# WHAT IS BEING ASKED
Scan the following material for the string "nanobody" and copy each line in which it appears.

= = = =

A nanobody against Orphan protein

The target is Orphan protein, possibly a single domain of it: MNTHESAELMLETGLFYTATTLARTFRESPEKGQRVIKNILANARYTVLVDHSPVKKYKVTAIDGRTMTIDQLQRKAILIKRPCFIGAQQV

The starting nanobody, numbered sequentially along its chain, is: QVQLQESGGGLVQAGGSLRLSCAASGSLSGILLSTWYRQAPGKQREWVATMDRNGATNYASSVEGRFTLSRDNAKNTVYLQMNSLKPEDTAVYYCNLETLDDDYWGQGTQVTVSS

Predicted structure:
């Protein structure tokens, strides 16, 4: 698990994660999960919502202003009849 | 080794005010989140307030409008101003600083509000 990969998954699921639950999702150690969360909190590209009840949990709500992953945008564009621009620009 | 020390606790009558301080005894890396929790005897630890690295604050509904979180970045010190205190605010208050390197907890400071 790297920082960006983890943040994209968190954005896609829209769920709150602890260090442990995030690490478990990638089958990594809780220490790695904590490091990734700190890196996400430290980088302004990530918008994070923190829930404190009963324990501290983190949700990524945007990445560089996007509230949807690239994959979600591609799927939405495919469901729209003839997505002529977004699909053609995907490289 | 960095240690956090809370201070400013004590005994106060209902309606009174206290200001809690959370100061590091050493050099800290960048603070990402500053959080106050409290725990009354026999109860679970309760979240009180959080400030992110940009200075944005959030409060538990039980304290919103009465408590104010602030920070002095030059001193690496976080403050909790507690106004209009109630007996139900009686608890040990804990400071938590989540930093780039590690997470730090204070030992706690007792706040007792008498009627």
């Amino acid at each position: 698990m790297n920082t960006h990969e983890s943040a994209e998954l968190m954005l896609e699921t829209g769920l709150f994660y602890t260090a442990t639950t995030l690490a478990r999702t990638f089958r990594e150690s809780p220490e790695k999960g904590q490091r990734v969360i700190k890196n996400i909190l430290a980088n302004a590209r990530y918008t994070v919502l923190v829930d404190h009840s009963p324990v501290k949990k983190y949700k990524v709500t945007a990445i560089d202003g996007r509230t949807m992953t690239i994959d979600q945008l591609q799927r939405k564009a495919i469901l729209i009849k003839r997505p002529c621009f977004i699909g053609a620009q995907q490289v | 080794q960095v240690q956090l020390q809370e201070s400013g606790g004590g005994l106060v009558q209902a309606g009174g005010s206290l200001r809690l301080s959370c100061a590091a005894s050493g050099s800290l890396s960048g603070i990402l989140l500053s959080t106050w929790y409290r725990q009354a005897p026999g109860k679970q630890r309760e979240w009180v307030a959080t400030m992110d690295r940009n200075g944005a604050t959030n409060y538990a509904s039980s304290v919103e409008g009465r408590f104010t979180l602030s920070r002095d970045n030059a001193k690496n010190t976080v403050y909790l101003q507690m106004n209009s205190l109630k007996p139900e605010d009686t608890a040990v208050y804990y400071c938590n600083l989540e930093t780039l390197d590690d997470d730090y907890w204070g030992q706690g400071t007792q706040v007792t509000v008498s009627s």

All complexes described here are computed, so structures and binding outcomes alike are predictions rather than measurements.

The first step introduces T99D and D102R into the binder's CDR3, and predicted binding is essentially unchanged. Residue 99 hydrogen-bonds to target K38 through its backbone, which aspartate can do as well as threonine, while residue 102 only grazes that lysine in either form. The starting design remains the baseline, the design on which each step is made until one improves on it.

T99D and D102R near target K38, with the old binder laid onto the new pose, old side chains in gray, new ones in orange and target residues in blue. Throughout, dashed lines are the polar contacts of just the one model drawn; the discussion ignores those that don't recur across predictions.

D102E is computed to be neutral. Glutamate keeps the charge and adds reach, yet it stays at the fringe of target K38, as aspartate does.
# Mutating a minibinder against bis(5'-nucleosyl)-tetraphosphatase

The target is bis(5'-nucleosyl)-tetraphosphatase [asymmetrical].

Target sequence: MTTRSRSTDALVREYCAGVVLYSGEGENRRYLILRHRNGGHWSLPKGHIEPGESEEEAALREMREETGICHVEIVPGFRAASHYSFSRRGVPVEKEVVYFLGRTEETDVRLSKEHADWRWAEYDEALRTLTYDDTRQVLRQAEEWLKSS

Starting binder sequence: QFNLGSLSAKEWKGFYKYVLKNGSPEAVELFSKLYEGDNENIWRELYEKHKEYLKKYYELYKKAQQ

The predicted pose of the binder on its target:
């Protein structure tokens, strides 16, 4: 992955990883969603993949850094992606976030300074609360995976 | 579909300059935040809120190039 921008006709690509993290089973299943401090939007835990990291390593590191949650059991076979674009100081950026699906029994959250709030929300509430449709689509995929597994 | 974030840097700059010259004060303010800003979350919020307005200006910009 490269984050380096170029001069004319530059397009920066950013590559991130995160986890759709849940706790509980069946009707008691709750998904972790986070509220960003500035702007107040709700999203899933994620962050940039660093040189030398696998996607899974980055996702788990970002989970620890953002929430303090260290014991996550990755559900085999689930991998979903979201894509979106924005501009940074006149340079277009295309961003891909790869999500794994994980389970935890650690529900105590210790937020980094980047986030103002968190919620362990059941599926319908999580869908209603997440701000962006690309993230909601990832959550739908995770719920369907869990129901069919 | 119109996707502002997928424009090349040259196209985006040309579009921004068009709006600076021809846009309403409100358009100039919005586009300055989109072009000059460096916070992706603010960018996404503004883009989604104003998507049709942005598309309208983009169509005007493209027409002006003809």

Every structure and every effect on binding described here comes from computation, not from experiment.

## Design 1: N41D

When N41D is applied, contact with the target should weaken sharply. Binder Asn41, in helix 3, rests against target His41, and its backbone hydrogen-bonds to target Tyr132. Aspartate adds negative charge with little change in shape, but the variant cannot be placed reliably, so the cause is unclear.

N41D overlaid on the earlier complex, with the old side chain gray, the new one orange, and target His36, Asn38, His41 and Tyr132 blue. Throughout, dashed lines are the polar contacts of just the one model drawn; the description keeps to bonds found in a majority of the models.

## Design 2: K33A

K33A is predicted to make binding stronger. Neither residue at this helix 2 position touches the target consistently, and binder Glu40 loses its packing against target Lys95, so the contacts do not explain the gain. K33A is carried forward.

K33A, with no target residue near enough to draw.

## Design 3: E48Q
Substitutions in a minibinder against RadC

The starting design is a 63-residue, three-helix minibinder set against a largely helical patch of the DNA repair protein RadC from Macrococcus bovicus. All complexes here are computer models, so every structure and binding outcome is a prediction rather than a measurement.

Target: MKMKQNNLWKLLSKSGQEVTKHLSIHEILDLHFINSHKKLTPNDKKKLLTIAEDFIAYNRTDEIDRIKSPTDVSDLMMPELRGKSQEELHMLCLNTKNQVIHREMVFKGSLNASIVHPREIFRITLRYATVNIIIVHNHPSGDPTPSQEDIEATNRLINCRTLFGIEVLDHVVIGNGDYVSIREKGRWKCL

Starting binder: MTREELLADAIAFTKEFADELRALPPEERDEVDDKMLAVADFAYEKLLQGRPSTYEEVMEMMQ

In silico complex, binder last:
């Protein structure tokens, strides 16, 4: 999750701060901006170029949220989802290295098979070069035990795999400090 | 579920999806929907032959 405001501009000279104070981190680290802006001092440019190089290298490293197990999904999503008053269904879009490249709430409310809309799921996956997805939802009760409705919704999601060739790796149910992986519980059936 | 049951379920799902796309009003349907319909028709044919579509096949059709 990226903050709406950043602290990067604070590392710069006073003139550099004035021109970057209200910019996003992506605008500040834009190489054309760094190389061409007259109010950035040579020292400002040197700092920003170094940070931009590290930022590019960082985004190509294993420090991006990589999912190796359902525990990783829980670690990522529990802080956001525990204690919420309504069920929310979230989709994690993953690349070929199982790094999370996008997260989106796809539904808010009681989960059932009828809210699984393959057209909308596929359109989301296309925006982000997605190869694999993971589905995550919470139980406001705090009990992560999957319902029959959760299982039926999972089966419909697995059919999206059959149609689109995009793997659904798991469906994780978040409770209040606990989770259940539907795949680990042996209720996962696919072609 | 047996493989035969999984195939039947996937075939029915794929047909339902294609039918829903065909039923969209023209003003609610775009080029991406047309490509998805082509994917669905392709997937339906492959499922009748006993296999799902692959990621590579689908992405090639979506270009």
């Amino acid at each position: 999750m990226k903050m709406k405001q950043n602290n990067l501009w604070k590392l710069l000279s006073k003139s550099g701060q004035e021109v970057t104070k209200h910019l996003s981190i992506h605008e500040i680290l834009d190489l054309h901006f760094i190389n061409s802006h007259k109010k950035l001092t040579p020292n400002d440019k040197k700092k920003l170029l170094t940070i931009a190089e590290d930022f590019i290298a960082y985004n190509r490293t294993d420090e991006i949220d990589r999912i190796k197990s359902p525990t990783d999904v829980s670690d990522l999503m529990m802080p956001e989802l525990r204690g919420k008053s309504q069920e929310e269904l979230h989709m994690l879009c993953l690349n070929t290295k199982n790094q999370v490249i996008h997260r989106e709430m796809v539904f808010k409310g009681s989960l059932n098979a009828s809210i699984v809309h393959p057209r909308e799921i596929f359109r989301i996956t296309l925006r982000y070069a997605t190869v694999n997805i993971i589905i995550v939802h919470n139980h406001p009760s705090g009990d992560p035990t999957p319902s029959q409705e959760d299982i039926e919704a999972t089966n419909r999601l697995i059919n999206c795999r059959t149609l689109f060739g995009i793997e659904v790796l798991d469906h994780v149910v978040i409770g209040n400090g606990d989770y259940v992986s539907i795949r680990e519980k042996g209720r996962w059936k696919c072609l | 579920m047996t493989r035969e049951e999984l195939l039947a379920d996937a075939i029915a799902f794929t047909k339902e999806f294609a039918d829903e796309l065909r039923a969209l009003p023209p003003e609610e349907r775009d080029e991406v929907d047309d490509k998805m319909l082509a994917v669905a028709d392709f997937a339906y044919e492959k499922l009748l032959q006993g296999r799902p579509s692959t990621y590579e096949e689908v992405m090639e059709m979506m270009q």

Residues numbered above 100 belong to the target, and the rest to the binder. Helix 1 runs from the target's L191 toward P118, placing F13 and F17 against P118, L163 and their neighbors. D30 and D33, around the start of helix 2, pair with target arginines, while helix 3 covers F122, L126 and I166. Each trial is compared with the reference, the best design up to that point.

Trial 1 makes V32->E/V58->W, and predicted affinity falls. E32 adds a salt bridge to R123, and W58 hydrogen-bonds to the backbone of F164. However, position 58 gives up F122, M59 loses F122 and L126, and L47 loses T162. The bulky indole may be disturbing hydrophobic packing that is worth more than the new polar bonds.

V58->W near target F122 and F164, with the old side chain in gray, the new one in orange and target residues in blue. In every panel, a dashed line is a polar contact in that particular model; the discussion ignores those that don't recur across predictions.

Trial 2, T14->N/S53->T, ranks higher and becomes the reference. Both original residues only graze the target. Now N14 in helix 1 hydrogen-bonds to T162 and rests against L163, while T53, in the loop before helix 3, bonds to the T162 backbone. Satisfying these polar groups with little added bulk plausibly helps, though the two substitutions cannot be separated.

= = = =

# SOLUTION FOR THIS PROBLEM
A nanobody against Orphan protein
The starting nanobody, numbered sequentially along its chain, is: QVQLQESGGGLVQAGGSLRLSCAASGSLSGILLSTWYRQAPGKQREWVATMDRNGATNYASSVEGRFTLSRDNAKNTVYLQMNSLKPEDTAVYYCNLETLDDDYWGQGTQVTVSS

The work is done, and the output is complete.